*** Block opens ***

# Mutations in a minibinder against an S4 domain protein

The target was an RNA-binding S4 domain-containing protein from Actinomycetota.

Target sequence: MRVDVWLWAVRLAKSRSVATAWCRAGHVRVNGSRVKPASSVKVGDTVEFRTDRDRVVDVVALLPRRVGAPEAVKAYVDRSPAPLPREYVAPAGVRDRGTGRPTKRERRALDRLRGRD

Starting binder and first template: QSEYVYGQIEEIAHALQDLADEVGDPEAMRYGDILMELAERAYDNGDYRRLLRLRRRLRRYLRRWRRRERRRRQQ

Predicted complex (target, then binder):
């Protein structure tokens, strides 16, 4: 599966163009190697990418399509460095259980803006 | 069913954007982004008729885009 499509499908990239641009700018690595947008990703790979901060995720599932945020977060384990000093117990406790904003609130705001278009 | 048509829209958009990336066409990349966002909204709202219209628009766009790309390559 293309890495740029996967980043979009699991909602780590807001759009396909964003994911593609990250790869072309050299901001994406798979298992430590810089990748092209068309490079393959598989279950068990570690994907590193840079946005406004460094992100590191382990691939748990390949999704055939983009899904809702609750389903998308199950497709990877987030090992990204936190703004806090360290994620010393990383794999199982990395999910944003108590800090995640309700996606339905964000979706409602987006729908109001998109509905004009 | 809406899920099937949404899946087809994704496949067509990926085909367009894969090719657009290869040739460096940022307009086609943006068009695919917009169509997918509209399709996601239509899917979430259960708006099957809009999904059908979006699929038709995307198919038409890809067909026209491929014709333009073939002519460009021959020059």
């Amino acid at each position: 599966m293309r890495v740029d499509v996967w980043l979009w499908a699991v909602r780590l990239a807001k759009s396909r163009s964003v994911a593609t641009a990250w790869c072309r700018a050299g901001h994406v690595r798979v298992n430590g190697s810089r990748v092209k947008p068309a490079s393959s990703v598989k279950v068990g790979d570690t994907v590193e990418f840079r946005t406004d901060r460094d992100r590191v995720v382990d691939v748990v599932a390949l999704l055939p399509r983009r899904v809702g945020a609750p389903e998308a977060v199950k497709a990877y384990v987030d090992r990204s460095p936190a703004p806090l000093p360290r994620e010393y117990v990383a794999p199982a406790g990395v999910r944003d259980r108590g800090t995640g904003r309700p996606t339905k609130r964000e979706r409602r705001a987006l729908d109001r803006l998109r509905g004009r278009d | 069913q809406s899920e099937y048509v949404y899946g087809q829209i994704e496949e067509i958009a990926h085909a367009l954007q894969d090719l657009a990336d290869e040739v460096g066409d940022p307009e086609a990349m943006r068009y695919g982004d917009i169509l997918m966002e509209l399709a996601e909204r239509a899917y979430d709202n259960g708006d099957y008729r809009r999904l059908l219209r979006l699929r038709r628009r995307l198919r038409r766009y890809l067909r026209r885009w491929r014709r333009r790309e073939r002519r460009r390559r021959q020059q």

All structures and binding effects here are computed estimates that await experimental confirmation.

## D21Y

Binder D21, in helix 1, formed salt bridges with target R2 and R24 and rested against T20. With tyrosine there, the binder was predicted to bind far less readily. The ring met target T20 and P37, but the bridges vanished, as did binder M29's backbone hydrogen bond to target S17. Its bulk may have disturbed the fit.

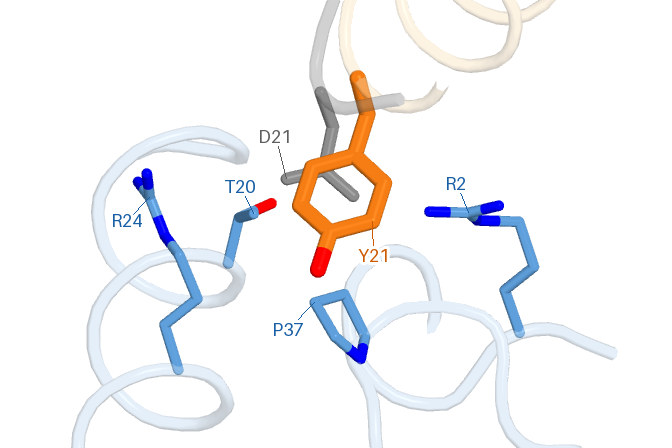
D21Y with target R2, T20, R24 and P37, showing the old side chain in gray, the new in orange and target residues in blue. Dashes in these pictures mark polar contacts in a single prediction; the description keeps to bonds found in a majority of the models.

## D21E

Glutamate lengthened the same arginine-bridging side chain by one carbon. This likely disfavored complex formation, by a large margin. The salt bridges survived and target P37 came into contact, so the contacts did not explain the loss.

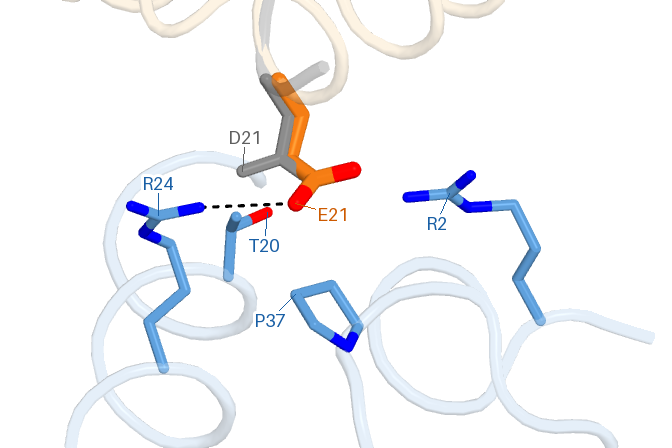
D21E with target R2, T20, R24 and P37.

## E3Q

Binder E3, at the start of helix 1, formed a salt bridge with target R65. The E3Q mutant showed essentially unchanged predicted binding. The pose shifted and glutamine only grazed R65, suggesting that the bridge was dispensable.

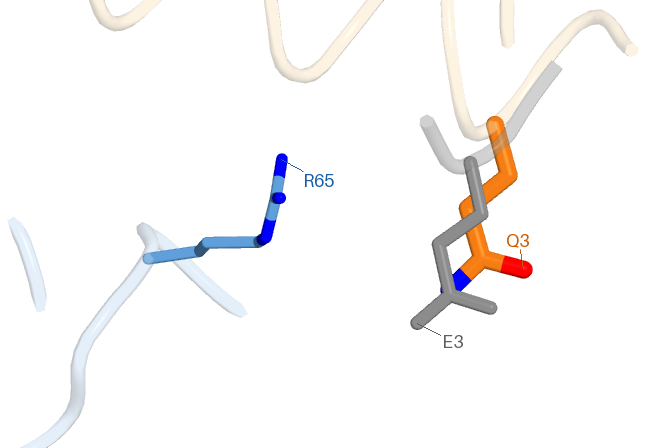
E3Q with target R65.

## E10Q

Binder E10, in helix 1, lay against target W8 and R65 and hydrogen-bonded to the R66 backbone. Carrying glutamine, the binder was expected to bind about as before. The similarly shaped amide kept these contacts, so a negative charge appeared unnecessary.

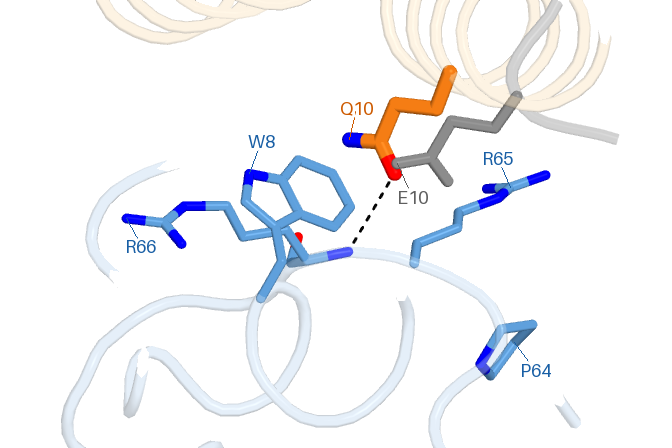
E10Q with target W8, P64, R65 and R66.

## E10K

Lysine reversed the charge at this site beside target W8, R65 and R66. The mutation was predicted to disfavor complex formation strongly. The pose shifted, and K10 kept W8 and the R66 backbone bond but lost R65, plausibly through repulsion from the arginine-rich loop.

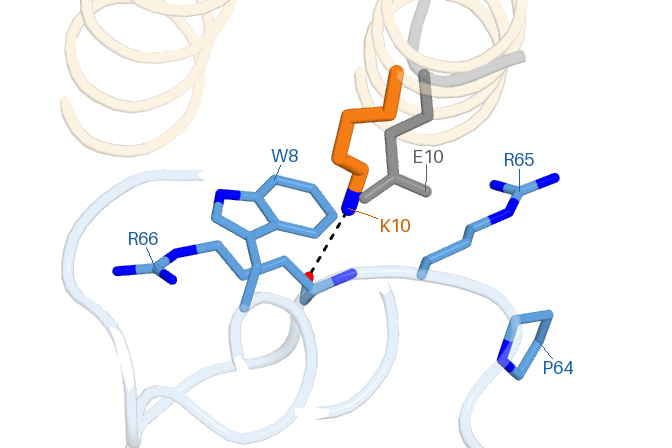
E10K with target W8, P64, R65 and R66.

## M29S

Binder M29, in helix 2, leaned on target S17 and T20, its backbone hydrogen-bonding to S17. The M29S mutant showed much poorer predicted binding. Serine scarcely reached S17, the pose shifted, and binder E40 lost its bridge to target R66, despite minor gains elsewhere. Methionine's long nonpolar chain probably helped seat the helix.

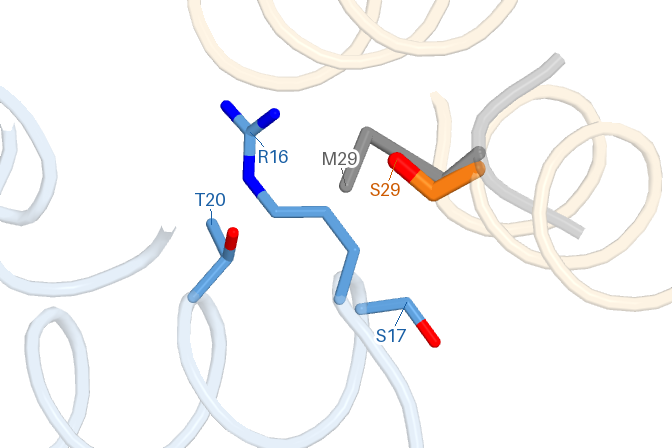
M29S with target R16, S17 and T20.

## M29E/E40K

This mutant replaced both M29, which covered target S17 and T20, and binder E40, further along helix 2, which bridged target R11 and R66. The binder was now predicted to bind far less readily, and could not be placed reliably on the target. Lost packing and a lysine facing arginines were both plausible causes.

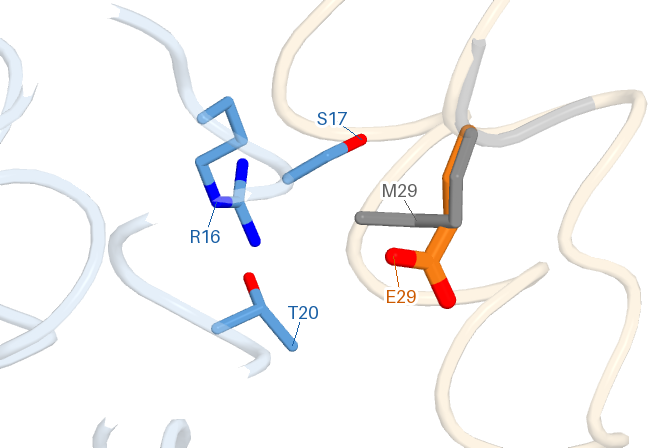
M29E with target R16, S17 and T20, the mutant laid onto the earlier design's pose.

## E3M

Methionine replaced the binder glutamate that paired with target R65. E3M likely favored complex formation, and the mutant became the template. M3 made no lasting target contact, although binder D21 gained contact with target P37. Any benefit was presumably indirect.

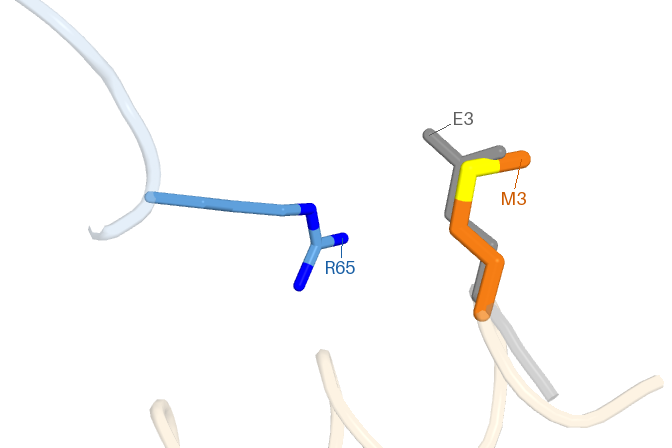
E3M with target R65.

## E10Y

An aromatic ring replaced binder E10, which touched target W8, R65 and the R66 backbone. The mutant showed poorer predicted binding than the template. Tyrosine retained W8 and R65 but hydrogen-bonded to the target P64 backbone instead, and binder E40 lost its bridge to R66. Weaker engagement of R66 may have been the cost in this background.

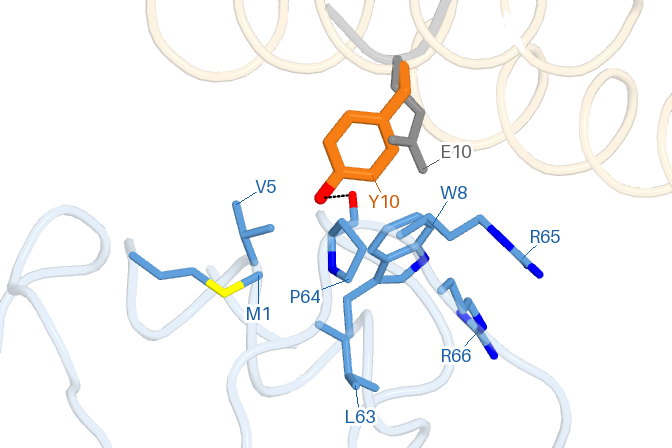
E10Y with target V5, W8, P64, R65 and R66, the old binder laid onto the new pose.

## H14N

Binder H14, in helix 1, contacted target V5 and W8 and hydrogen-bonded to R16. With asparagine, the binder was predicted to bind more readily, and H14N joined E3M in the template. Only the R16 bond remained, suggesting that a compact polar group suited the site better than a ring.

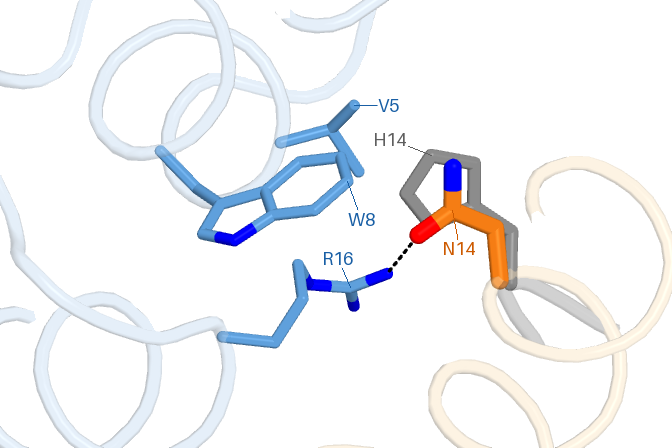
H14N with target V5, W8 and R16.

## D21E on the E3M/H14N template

*** Block closes ***

▶ PROBLEM TO WORK ON
Each line of the data that has the string "suggesting" should be returned.

▶ WRITTEN RESPONSE
Binder E3, at the start of helix 1, formed a salt bridge with target R65. The E3Q mutant showed essentially unchanged predicted binding. The pose shifted and glutamine only grazed R65, suggesting that the bridge was dispensable.
Binder H14, in helix 1, contacted target V5 and W8 and hydrogen-bonded to R16. With asparagine, the binder was predicted to bind more readily, and H14N joined E3M in the template. Only the R16 bond remained, suggesting that a compact polar group suited the site better than a ring.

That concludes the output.